Intentional love isn’t just about who you marry—it’s about what you refuse to accept.
And sometimes, the bravest thing you can do is walk away from what isn’t love at all.
But even when you marry right, let’s be honest: marriage is next leve life. Even the best don't always get it right.
This isn’t some princess-meets-prince, cue-the-soundtrack, ride-off-into-forever situation.
Walt really screwed us on that one, ladies.
He conveniently neglected to mention the dishes. The disagreements. The trauma triggers. The make you crazy habits.
The days when the spark feels more like a 3rd degree burn.
He didn’t show us the hard conversations, the therapy, the compromises, or the emotional whiplash of two real humans trying to do life together.
Love is not the absence of conflict.
It’s showing up anyway.
Over and over again.
With grace. With grit. With just enough humor to get through the next round of laundry and miscommunication.
This man goes out of his way to take care of me.
Not to impress anyone—in a real, every-single-day way.
He anticipates what I need. He supports the parts of me that are tired, scattered, overworked, or overwhelmed.
Honestly?
It’s a little embarrassing.
Not because of him, but because of how pampered I am.
Because I need more care than I want to admit.
Because he carries a lot—without ever making me feel like I’m too much.
Turns out, being pampered isn’t the problem—
it’s realizing you actually needed that kind of care all along.
I try to take care of him too. I pretty much suck at it.
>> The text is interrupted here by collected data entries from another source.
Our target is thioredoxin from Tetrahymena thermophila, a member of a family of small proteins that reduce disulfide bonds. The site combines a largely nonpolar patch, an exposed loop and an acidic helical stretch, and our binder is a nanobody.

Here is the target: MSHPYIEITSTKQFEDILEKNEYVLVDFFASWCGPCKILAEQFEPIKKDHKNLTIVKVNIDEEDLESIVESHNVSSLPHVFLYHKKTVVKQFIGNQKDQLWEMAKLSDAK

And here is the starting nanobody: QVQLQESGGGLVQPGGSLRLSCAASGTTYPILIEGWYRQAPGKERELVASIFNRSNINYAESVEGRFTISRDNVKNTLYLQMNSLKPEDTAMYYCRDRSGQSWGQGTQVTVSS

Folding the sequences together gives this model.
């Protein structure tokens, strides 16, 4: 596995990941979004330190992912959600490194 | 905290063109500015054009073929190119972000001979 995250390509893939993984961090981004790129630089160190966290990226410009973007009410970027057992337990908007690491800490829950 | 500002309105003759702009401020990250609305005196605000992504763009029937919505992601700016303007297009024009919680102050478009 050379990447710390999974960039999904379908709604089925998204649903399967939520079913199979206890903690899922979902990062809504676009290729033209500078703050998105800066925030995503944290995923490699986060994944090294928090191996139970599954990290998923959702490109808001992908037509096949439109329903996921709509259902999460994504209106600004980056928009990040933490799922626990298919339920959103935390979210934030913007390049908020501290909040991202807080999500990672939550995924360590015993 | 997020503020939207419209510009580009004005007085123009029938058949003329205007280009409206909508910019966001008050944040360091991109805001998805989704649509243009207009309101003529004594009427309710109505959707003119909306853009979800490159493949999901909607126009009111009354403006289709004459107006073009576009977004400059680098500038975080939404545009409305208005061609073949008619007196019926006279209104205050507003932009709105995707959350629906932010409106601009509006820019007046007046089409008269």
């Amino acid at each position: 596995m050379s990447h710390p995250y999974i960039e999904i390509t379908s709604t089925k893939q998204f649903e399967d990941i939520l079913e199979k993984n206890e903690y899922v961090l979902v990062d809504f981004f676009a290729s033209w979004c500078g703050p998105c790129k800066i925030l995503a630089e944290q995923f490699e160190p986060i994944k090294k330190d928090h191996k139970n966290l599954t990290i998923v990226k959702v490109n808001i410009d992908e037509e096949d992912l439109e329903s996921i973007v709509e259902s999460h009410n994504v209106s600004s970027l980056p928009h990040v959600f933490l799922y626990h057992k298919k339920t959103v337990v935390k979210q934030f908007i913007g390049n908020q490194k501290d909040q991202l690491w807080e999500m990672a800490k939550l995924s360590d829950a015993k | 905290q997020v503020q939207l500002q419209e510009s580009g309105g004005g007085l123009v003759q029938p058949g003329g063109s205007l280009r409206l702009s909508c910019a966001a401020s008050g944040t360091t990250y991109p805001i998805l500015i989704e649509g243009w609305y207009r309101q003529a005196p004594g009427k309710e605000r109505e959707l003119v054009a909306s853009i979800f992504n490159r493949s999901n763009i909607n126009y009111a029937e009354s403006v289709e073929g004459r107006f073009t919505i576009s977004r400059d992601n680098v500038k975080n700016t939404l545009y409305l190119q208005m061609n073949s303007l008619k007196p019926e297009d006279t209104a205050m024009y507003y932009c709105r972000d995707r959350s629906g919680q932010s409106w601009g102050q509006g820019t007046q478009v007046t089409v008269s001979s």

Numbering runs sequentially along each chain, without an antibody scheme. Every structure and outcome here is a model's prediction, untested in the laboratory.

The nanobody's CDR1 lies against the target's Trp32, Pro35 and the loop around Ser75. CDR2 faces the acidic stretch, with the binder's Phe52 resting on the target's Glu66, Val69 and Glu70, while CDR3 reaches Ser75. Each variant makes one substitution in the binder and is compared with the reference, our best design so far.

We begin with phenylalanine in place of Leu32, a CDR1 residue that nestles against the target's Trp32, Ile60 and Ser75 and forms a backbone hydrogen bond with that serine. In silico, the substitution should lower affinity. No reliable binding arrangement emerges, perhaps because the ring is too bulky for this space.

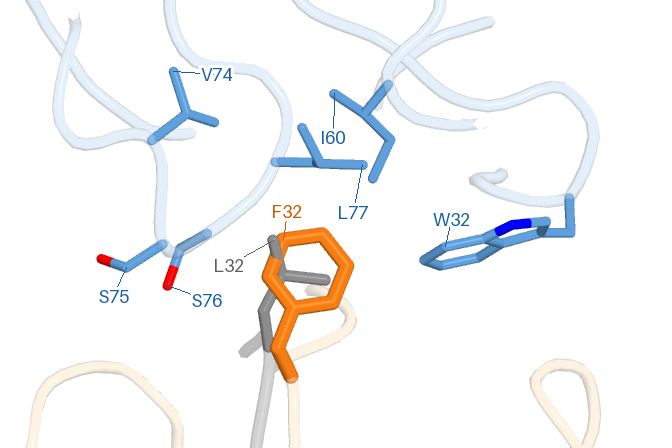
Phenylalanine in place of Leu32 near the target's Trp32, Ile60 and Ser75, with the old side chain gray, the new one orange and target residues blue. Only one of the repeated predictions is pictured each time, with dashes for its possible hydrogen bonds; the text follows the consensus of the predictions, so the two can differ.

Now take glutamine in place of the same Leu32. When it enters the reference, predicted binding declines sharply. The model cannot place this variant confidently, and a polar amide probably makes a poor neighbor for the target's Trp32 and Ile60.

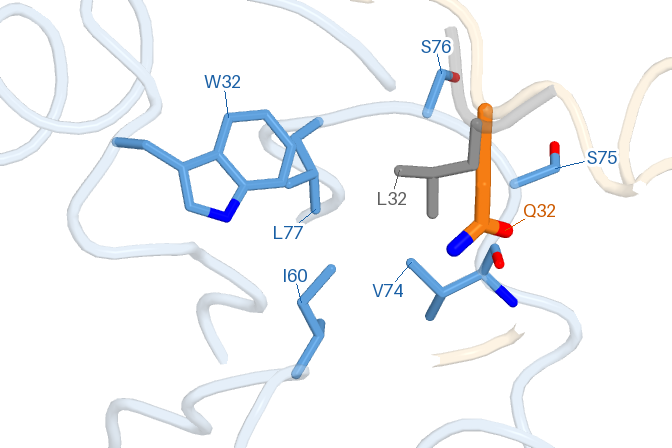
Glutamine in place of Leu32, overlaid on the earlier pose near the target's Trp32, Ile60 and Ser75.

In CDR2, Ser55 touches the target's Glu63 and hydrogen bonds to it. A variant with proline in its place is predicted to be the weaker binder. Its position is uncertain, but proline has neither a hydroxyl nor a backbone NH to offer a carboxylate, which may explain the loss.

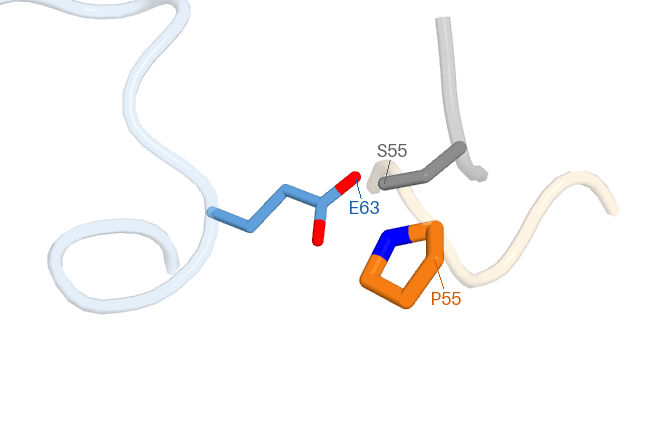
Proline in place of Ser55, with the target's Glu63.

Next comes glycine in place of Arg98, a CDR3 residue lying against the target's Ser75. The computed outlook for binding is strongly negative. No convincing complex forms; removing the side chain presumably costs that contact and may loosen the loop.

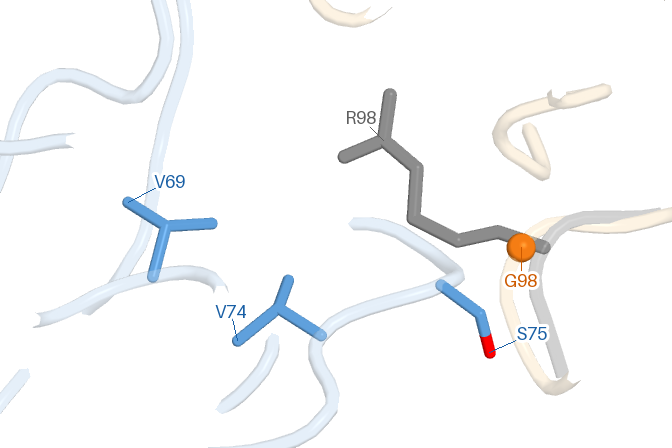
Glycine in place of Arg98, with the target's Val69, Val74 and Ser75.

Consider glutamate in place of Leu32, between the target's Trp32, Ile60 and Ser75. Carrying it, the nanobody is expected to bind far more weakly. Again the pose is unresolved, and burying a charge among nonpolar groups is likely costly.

But he never makes me feel like I’m not enough.
He loves me—and I see it in his eyes and smile when he looks at me.
He’s still as crazy about me as I am about him.
In a society of fast food and single-use everything, where people treat marriage like an expired coupon or a lease they can walk away from, this—us—is different.
Marriage is a way of life.
Not just a legal status, tax bracket, or ring.
It’s the slow, everyday choosing.
It’s service and softness and showing up when it’s hard.
It’s not 50/50. It’s both people giving what they’ve got—some days that’s 90/10. Or, mostly 90/10 in our house.
Some days it’s survival mode with a side of sarcasm.
But it’s real.
And it’s ours.
P.S.
If any of this sounds old-fashioned, good.
Marriage should be old-fashioned.
It should be intentional. Selfless. Steady. Sacred.
Somewhere between princess movies and hookup culture, we forgot what it meant to be a partner.
To build something that doesn’t bend with every mood. To stay.
But we can remember. We can reclaim it.
So no, this isn’t just a love letter to my husband.
It’s a love letter to what marriage was always meant to be—
before Disney came along and helped turn covenant into fantasy.
It’s not always easy.
But it’s beautiful.
And it’s worth it.
This is what I believe marriage was always meant to be. A covenant. Sacred.
Not just legal, not just romantic—but spiritual.
No matter what marriage looks like for you—make it real.
Make it rooted. Make it stand for something.